Wali Kota Amsakar menegaskan, langkah tersebut diambil agar proses hukum dan pemeriksaan internal berjalan objektif tanpa intervensi jabatan.
“Saya minta yang bersangkutan istirahat dulu dari tugasnya. Proses hukum sudah berjalan di aparat penegak hukum, dan dari sisi kepegawaian kami tangani sesuai prosedur,” ucap Amsakar di Mapres Barelang, Selasa (30/12/25).
Pemkot Batam telah membentuk tim investigasi khusus melalui mekanisme PASIKTA bersama BKPSDM untuk mengusut tuntas dugaan pelanggaran tersebut.
“Ini masuk kategori pelanggaran berat.
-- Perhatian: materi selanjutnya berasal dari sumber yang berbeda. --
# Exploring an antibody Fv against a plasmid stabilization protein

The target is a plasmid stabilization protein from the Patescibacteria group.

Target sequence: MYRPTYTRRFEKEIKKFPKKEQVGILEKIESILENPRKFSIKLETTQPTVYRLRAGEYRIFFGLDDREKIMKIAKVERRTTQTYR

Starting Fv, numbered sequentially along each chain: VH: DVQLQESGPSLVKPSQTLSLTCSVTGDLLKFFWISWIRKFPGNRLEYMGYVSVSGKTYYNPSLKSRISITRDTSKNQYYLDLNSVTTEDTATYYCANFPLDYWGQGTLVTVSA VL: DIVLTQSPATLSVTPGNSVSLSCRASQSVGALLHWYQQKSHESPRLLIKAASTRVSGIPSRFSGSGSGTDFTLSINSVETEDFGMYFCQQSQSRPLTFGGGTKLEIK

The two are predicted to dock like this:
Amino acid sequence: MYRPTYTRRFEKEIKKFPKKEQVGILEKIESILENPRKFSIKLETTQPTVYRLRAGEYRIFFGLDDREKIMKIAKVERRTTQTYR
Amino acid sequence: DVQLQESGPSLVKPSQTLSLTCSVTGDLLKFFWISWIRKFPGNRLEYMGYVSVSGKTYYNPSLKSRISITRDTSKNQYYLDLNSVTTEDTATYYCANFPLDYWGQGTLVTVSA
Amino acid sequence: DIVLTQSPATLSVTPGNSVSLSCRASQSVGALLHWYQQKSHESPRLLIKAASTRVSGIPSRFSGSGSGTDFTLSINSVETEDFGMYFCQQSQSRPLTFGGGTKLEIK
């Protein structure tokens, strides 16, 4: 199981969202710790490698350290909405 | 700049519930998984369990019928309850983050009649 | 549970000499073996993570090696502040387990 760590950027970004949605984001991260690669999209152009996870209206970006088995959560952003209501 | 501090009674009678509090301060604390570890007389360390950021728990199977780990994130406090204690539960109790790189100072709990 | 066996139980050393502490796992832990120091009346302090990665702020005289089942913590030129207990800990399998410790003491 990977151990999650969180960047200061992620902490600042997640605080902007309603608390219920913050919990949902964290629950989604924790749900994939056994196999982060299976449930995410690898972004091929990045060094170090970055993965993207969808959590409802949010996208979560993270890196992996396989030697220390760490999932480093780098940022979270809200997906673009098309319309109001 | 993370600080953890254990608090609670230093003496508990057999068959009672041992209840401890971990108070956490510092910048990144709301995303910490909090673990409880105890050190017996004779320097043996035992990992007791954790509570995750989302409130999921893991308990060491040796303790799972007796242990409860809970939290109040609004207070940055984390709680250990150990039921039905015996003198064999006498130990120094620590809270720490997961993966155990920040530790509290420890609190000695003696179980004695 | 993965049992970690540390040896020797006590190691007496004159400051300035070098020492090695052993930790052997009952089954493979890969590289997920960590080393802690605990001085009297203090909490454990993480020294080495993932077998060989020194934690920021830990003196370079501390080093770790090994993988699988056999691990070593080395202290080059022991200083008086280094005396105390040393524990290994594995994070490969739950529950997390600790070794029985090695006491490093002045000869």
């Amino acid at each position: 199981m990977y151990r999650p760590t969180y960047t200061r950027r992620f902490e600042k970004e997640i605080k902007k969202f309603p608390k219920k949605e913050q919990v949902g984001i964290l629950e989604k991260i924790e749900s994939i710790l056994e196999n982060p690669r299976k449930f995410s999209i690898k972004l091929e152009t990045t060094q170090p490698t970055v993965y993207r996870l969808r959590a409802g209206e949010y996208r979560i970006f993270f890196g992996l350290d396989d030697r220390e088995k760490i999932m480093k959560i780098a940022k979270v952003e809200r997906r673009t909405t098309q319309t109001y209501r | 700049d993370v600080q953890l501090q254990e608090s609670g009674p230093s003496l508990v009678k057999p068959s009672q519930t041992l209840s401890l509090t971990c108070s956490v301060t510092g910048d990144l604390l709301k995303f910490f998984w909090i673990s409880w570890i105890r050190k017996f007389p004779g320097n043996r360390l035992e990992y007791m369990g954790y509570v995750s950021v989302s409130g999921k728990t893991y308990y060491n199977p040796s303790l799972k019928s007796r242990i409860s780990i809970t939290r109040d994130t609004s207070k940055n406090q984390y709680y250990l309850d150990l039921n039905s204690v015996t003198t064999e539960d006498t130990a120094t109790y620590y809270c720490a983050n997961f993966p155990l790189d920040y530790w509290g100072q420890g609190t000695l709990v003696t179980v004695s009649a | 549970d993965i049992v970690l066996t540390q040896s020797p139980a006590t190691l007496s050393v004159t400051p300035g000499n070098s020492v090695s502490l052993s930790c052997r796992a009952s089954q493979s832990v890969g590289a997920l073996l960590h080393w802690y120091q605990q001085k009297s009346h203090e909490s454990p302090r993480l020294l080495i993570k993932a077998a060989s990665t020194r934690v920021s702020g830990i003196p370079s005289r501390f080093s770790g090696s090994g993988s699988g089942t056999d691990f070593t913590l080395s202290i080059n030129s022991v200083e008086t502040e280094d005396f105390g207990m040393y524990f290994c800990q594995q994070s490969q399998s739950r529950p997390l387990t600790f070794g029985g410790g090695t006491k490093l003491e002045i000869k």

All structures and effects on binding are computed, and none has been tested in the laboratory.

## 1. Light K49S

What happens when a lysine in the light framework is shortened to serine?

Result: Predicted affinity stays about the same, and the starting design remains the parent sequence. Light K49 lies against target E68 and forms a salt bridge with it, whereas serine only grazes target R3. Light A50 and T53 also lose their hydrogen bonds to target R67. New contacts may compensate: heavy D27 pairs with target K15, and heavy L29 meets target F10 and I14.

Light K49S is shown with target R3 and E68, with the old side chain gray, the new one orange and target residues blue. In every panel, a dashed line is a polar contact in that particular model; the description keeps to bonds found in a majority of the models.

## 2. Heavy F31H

Karena itu penanganannya harus melalui tim, agar keputusannya jelas, hitam atau putih,” katanya.
Amsakar tak menutup kemungkinan sanksi terberat dijatuhkan bila dugaan pelanggaran terbukti. Sanksi mulai dari penurunan jabatan hingga pemberhentian tidak hormat atas permintaan sendiri.
“Kalau terbukti benar, sanksinya bisa diturunkan satu tingkat atau diberhentikan. Kami tidak bisa mentoleransi persoalan seperti ini,” kata Amsakar.
Wali Kota Batam Amsakar mengungkap kronologi awal dirinya menerima informasi terkait video viral tersebut. Dia mengaku mengetahui kabar itu sekitar pukul 22.45 WIB saat menghadiri kegiatan Remetang Pas Remaja Masjid Sultan Festival 2025.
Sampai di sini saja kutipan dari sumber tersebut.